## TASK ITEM
Among the entries below, take the line with "Light-chain L91Y is" and the line with "The heavy-chain Y104H", and output them and every line between them exactly, with nothing else.
◇ ◇ ◇
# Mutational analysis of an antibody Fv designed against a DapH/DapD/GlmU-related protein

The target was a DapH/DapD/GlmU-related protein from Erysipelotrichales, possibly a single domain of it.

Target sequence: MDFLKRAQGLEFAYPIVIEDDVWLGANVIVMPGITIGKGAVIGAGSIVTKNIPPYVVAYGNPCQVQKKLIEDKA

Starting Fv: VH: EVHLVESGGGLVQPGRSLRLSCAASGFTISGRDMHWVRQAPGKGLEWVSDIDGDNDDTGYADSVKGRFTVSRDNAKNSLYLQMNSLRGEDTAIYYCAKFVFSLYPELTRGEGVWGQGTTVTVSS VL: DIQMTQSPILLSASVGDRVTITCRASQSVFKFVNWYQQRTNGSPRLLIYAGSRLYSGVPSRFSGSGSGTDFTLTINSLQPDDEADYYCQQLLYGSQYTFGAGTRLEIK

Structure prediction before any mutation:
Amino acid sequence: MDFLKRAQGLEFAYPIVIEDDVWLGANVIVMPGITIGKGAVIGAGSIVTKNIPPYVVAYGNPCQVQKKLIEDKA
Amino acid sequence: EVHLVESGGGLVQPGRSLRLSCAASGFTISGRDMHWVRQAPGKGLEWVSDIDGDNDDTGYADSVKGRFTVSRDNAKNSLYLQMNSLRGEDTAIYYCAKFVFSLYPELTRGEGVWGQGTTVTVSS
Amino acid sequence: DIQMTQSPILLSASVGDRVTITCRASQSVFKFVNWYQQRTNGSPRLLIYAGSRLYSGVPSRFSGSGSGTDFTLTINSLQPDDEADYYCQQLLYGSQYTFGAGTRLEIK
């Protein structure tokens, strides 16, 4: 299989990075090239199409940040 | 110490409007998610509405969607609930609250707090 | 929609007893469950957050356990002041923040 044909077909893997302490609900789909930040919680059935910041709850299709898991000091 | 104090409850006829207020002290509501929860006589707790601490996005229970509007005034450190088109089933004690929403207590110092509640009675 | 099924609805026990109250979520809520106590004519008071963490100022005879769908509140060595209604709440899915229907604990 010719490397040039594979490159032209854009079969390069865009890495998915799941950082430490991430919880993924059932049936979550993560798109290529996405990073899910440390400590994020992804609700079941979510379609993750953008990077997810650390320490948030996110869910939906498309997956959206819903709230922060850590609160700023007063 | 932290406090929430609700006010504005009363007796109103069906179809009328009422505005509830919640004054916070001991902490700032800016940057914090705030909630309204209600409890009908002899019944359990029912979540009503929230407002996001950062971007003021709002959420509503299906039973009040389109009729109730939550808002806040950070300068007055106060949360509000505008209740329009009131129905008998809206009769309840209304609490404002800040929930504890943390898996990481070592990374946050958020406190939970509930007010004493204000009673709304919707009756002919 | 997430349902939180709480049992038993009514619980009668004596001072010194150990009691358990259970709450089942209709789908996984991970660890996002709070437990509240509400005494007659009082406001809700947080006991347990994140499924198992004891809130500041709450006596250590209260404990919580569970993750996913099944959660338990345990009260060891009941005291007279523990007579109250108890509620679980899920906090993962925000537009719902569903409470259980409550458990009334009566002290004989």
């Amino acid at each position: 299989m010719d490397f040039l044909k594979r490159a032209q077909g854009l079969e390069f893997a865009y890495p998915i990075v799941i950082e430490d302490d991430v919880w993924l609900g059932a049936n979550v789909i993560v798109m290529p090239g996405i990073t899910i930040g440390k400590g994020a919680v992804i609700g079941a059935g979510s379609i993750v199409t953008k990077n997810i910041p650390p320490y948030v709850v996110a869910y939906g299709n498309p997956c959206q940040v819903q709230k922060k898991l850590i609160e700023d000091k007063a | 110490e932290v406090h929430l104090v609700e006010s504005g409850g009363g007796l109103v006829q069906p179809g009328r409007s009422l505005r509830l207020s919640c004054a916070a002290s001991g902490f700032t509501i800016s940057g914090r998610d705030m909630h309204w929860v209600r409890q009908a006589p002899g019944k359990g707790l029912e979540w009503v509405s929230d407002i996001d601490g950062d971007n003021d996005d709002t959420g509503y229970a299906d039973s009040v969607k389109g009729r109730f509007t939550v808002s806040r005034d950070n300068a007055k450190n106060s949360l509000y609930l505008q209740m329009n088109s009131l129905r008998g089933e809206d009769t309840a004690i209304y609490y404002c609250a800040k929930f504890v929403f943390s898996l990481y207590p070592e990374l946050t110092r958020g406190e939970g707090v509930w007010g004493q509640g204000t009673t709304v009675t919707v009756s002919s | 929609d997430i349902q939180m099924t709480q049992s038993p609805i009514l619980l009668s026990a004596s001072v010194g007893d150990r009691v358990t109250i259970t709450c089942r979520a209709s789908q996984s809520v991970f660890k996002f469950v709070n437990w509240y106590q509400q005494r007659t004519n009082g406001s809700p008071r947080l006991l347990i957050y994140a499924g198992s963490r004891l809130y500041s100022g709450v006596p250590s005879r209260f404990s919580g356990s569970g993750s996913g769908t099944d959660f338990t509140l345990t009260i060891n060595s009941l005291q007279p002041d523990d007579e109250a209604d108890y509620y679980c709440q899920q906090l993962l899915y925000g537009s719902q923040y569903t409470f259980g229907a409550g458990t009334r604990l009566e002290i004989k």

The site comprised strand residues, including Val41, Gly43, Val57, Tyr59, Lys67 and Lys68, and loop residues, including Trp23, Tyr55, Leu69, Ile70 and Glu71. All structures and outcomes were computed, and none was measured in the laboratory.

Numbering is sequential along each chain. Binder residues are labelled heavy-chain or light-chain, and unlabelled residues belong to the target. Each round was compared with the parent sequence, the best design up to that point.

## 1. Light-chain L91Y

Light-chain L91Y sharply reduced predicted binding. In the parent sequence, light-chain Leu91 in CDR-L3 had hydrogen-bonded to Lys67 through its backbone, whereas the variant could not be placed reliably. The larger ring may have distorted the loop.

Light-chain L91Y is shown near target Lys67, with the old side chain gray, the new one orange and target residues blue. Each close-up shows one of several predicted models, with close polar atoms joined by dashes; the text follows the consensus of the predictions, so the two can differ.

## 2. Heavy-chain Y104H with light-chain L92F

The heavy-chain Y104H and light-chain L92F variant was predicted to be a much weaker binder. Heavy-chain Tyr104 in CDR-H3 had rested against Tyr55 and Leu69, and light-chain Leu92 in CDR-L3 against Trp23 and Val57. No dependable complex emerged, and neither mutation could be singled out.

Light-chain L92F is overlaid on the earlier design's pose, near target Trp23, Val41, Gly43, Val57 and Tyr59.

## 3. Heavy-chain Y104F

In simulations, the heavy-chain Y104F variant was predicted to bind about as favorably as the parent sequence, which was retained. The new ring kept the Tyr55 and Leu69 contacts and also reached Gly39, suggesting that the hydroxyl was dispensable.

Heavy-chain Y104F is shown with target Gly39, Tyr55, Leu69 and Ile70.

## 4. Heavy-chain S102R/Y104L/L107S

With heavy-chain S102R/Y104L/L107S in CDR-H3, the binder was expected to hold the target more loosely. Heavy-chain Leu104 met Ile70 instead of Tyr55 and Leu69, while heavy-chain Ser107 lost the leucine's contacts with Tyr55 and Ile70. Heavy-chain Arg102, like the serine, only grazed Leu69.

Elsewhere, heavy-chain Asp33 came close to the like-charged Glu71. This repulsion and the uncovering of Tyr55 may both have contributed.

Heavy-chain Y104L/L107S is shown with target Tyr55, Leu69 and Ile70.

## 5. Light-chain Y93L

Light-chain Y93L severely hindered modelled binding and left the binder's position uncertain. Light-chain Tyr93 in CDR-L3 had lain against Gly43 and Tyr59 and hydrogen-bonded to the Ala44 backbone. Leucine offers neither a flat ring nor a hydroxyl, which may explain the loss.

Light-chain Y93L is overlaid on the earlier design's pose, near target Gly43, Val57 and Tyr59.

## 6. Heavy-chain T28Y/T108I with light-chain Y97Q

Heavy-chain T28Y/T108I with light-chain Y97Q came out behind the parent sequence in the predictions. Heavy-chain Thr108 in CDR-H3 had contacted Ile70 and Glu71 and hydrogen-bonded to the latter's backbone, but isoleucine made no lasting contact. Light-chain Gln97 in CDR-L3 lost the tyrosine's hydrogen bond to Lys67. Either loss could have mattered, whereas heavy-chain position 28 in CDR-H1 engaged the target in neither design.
◇ ◇ ◇
## EXERCISE RESULT
Light-chain L91Y is shown near target Lys67, with the old side chain gray, the new one orange and target residues blue. Each close-up shows one of several predicted models, with close polar atoms joined by dashes; the text follows the consensus of the predictions, so the two can differ.

## 2. Heavy-chain Y104H with light-chain L92F

The heavy-chain Y104H and light-chain L92F variant was predicted to be a much weaker binder. Heavy-chain Tyr104 in CDR-H3 had rested against Tyr55 and Leu69, and light-chain Leu92 in CDR-L3 against Trp23 and Val57. No dependable complex emerged, and neither mutation could be singled out.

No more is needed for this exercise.